男人側躺在床上,想必是胸前的傷勢恢復不錯,已經可以側臥著了。他背對著門口的方向,聽見有人進來的聲音,清冽的語調冷冷威脅:「說了不想吃飯,再煩我,我就出院!」
說罷,孩子氣的扯了被子蒙住頭。
周芷蘭看著他的動作,想笑,卻又笑不出來。
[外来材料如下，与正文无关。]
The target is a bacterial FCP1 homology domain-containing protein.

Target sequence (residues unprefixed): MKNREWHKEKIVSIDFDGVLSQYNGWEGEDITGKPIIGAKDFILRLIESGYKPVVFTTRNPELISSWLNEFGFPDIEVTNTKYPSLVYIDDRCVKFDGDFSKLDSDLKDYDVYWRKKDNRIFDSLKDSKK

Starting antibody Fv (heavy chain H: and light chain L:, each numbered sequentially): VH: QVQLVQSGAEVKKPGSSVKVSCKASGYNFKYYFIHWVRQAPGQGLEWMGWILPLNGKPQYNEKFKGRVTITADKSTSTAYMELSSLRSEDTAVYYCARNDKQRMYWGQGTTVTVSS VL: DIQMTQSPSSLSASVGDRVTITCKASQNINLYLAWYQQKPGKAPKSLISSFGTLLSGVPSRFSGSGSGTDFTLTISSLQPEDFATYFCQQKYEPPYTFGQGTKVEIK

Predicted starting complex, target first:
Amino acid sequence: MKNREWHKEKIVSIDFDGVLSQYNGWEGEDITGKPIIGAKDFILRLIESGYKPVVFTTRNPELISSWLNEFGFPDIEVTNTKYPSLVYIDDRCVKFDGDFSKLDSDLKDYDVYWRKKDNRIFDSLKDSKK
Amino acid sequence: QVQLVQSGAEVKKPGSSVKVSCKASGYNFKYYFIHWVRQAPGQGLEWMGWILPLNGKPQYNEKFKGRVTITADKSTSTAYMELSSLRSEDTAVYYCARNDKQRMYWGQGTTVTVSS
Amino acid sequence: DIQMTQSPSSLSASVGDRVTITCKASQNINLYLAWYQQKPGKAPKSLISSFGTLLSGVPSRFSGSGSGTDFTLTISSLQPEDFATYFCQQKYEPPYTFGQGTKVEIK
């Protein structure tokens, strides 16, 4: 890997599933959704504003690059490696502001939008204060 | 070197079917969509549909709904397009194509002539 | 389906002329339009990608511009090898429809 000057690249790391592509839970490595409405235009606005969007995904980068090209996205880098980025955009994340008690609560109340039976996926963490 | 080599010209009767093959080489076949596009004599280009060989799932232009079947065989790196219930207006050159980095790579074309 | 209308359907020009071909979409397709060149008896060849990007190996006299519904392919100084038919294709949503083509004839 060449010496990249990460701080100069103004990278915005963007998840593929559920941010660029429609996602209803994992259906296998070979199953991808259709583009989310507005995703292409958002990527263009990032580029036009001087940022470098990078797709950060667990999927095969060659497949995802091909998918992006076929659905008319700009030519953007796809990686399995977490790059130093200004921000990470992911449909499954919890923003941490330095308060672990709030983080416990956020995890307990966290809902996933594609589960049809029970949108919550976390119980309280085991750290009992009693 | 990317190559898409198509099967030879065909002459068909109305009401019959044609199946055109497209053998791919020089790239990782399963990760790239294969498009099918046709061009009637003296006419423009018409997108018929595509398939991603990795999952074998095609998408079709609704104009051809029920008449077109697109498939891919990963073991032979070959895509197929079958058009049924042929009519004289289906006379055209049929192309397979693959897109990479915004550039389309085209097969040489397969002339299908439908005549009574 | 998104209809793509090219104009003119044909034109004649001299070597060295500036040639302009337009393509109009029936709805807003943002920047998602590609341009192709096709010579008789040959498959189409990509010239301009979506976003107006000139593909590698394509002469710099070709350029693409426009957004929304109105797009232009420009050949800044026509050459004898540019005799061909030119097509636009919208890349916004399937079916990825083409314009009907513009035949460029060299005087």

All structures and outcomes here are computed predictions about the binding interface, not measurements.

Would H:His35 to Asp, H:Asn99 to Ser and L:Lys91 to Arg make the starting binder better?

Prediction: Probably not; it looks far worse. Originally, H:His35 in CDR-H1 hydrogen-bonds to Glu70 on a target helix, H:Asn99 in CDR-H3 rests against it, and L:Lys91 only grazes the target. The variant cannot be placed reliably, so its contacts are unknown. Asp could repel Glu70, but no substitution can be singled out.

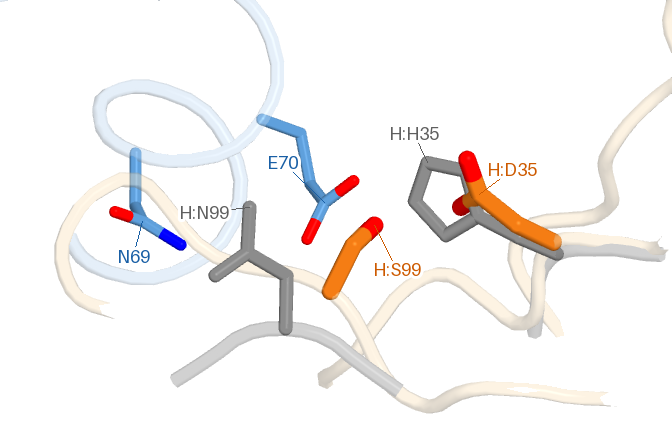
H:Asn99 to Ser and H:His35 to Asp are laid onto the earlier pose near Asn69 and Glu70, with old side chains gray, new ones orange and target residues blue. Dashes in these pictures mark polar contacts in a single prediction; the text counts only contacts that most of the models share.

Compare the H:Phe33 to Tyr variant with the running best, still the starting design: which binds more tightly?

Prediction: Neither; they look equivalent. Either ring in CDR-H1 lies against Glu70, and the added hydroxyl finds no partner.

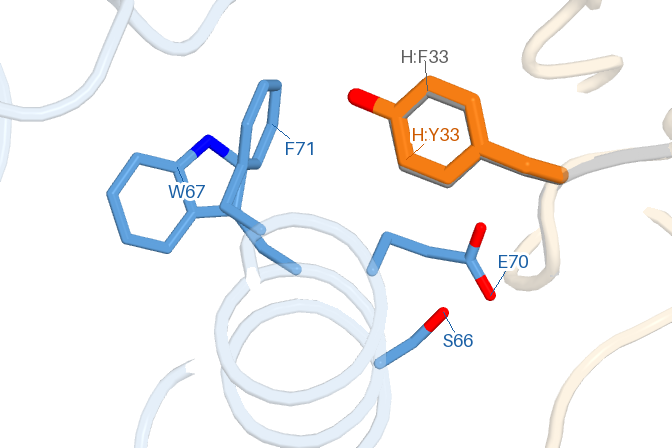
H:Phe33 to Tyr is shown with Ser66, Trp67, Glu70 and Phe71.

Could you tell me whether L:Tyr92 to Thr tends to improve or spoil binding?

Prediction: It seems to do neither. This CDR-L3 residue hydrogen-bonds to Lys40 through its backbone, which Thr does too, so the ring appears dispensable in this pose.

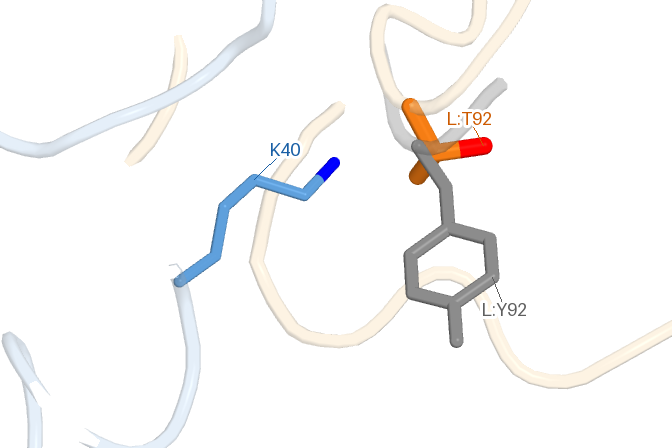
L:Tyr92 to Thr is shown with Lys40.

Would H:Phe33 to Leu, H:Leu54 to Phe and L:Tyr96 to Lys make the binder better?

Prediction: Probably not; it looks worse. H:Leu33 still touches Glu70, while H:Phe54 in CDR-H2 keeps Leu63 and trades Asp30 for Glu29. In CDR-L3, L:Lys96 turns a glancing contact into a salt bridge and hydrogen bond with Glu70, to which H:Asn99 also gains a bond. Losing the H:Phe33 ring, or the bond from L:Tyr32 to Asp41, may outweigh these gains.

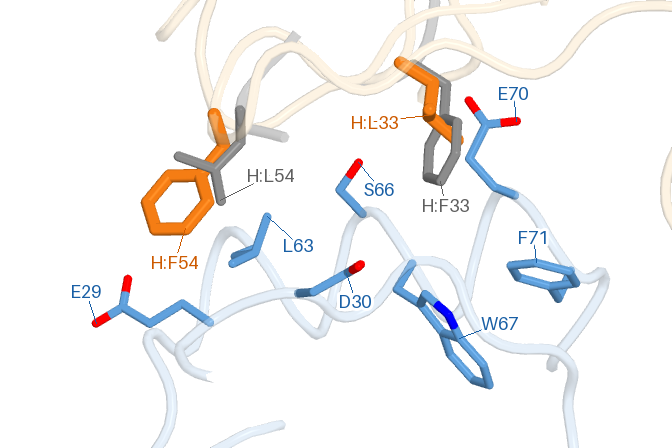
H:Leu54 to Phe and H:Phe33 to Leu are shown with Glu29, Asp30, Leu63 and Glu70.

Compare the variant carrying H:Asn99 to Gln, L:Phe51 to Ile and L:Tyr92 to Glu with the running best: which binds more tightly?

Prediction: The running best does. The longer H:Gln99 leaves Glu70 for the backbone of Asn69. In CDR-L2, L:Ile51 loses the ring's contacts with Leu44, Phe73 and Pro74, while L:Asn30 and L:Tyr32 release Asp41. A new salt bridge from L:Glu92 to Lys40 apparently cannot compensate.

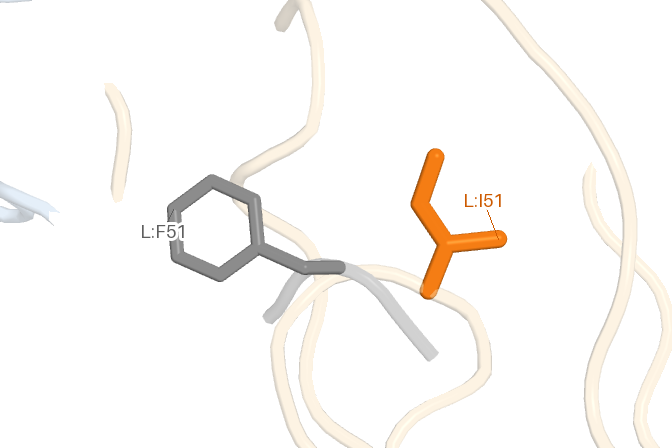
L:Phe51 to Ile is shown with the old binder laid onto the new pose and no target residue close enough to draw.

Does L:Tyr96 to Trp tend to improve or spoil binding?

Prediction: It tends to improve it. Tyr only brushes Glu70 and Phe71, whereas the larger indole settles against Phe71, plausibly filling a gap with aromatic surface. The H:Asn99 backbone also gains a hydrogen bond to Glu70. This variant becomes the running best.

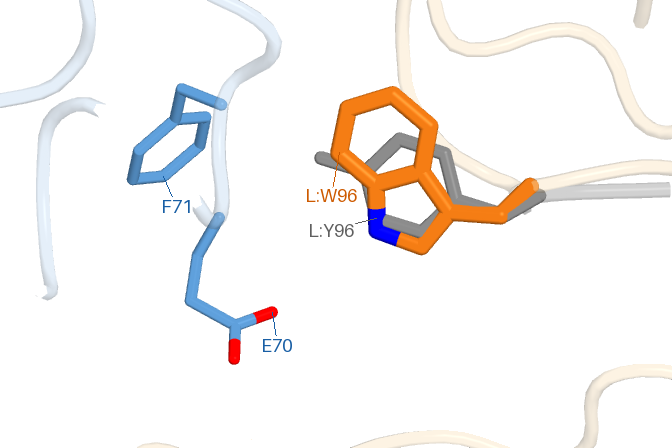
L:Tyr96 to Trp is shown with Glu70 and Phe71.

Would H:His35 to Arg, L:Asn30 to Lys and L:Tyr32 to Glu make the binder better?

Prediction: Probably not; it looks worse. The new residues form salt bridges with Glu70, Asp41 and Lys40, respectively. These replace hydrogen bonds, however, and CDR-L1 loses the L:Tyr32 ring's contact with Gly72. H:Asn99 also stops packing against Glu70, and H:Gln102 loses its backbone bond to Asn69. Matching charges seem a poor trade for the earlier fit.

若是她真的出國走了,他是不是就這樣不愛惜自己了?這到底是在懲罰她呢,還是在折磨自己?
哎,這個讓人愛又讓人恨的大小孩啊!
葉少聰蒙著頭,只覺得自己悲慘到極點,他愛的女人不要他,拋下病中的他一個人出國了,連婚期都不顧!天下還有比他更悲慘的人麼?他一直努力努力,想要證明自己足夠優秀,足以與她站在一塊兒,可現在他越來越有成就了,她卻獨自一人走了!他的優秀又能給誰看?他這些年吃的苦,受的累,還有什麼意思?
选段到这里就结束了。